Reputacja: 1 Aro ma wspaniałą reputacjęAro ma wspaniałą reputacjęAro ma wspaniałą reputacjęAro ma wspaniałą reputacjęAro ma wspaniałą reputacjęAro ma wspaniałą reputacjęAro ma wspaniałą reputacjęAro ma wspaniałą reputacjęAro ma wspaniałą reputacjęAro ma wspaniałą reputacjęAro ma wspaniałą reputację
Majestat Reiku był szeroko znany - ileż pieśni zainspirował, ileż prowincjonalnych gospodarek napędzał, ileż mitów i legend zrodził. Imperialny symbol i narodowa duma, życiodajna aorta tętniąca własnym życiem jak długa i szeroka. Reik znał każdy, od smarkacza po staruszka, od Marienburga po Sylvanię - podobnie jak śmierć na rzece Reik. Ta siła natury nie dawała się poskromić czy ujarzmić, wystarczyła chwila nieuwagi, by dołączyć do topielczych zastępów pochłoniętych przez rzeczną toń. Jak udowodnił to Durnhelm, który przebił wodną taflę w jednym tylko kierunku.

Klemens nie przejął się losem kompana, nie rzucił się w sukurs. Od Gnojowiska omijał „Oczko” szerokim łukiem i bacznie go obserwował, ale nie napotykał na wpół kojarzącego spojrzenia. Durnhelmowe zniknięcie zdawało się wręcz rozluźnić Löwensteina, ale kto by tam go wiedział. Chłopak nie skomentował, nie skwitował, nie burknął nic pod nosem. Jedynie uparcie wypatrywał drugiego brzegu, wystukując tylko jemu znany rytm na drewnianej burcie.

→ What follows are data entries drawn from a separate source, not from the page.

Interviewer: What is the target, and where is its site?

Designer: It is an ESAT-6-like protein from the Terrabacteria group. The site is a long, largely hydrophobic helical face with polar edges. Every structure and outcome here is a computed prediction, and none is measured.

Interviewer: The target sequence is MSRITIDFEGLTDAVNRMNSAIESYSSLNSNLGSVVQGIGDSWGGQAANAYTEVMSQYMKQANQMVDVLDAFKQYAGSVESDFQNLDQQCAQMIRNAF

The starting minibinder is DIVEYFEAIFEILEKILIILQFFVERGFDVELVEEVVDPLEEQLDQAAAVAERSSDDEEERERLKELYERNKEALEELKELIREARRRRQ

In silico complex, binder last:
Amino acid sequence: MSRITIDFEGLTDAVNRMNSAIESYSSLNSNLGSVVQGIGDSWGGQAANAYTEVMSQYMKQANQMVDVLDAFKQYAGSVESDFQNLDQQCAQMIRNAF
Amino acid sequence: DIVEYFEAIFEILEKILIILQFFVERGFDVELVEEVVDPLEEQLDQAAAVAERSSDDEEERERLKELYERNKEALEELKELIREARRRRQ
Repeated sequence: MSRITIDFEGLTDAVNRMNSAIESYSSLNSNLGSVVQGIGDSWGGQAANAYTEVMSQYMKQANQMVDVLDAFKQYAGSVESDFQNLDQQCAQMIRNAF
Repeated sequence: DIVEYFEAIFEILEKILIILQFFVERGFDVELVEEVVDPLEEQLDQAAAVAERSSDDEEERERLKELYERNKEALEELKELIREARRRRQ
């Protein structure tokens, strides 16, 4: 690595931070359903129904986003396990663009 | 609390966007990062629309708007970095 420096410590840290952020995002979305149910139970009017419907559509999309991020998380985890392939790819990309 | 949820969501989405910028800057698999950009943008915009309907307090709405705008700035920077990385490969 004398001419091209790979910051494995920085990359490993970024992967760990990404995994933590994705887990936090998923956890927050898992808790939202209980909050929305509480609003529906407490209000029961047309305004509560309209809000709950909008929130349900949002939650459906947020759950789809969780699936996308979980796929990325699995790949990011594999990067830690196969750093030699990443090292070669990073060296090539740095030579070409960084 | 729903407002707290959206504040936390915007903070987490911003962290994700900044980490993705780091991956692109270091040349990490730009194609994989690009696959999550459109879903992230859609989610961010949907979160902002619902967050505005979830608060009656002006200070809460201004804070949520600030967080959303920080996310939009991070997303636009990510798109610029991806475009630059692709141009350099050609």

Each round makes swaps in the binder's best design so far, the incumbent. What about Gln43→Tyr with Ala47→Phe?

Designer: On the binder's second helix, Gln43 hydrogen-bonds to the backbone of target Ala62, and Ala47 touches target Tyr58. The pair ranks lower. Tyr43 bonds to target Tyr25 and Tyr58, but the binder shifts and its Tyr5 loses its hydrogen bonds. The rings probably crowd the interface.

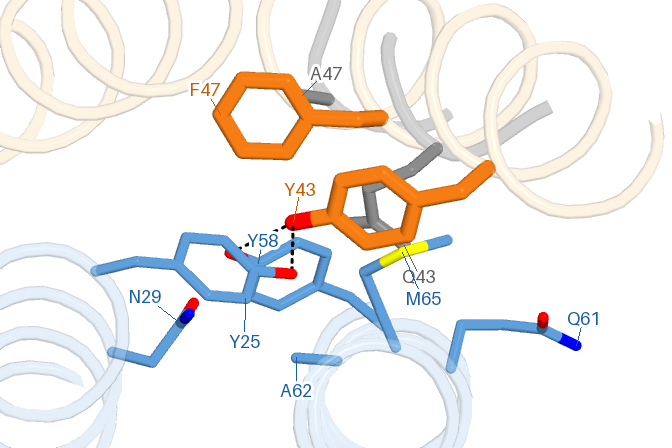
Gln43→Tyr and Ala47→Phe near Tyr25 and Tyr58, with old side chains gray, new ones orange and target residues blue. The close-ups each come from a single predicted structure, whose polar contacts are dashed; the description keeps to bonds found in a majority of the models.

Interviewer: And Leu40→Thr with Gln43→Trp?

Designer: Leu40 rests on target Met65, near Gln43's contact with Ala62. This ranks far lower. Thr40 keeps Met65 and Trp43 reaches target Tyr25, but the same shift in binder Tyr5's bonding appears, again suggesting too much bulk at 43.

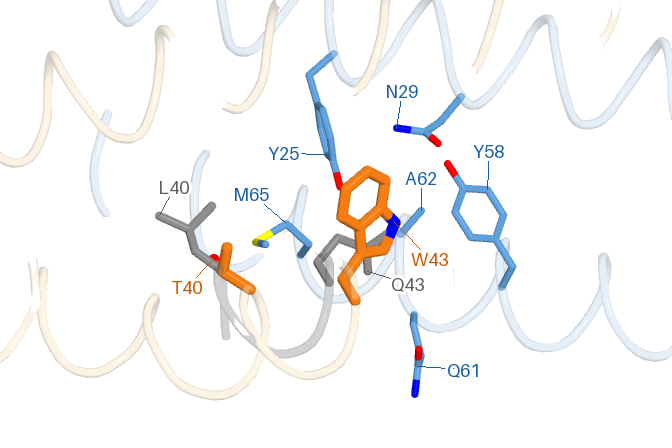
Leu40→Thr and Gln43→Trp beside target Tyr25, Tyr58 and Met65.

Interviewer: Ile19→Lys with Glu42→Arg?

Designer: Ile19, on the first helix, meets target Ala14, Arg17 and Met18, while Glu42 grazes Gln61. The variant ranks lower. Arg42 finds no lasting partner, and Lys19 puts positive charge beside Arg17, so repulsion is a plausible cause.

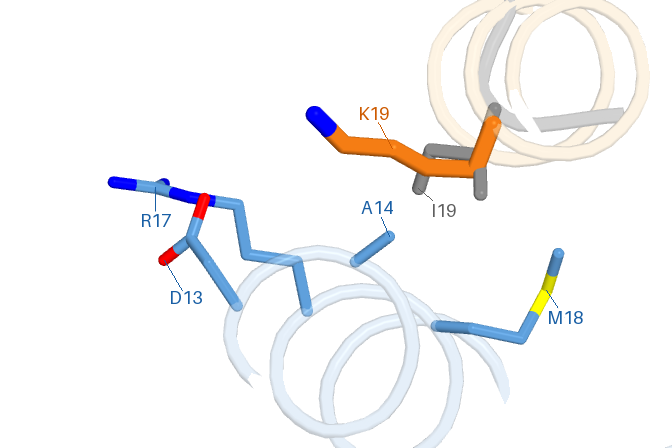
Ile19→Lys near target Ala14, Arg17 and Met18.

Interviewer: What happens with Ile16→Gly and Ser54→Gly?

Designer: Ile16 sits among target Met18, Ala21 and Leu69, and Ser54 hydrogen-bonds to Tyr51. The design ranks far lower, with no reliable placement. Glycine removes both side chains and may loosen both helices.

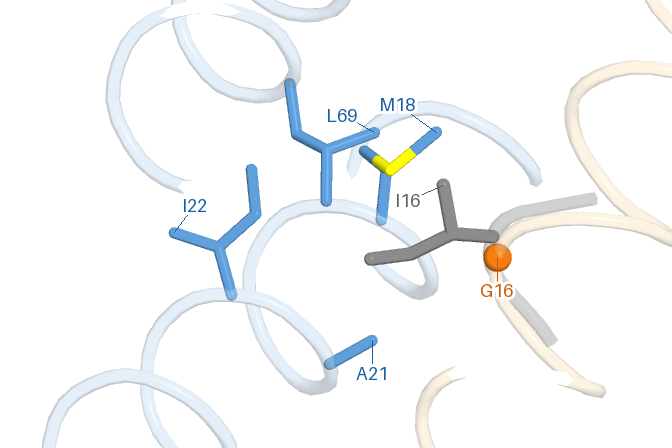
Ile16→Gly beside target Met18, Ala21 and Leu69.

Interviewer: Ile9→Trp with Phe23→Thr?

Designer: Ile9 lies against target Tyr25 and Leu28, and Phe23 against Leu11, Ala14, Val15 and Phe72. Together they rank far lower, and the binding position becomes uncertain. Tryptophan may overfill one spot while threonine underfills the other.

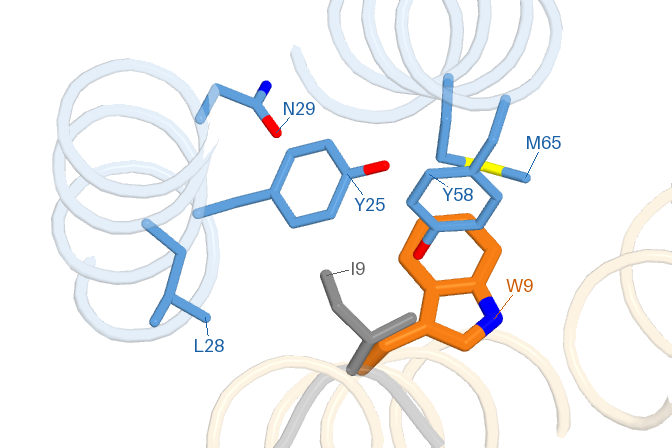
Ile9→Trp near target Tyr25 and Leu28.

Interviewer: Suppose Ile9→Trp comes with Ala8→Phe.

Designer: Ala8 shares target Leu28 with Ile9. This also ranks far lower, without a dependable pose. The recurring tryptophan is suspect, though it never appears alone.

- Ciekawość to pierwszy stopień do piekła - odpowiedź na pytanie ich przewoźnika była spóźniona, ale była. - Chyba nie chcesz tam trafić, dobry panie, co? Zapomnisz o nas i pakunku jak tylko wysiądziemy. Za przewóz zapłaciliśmy w złocie, za pamięć zapłacimy żelazem.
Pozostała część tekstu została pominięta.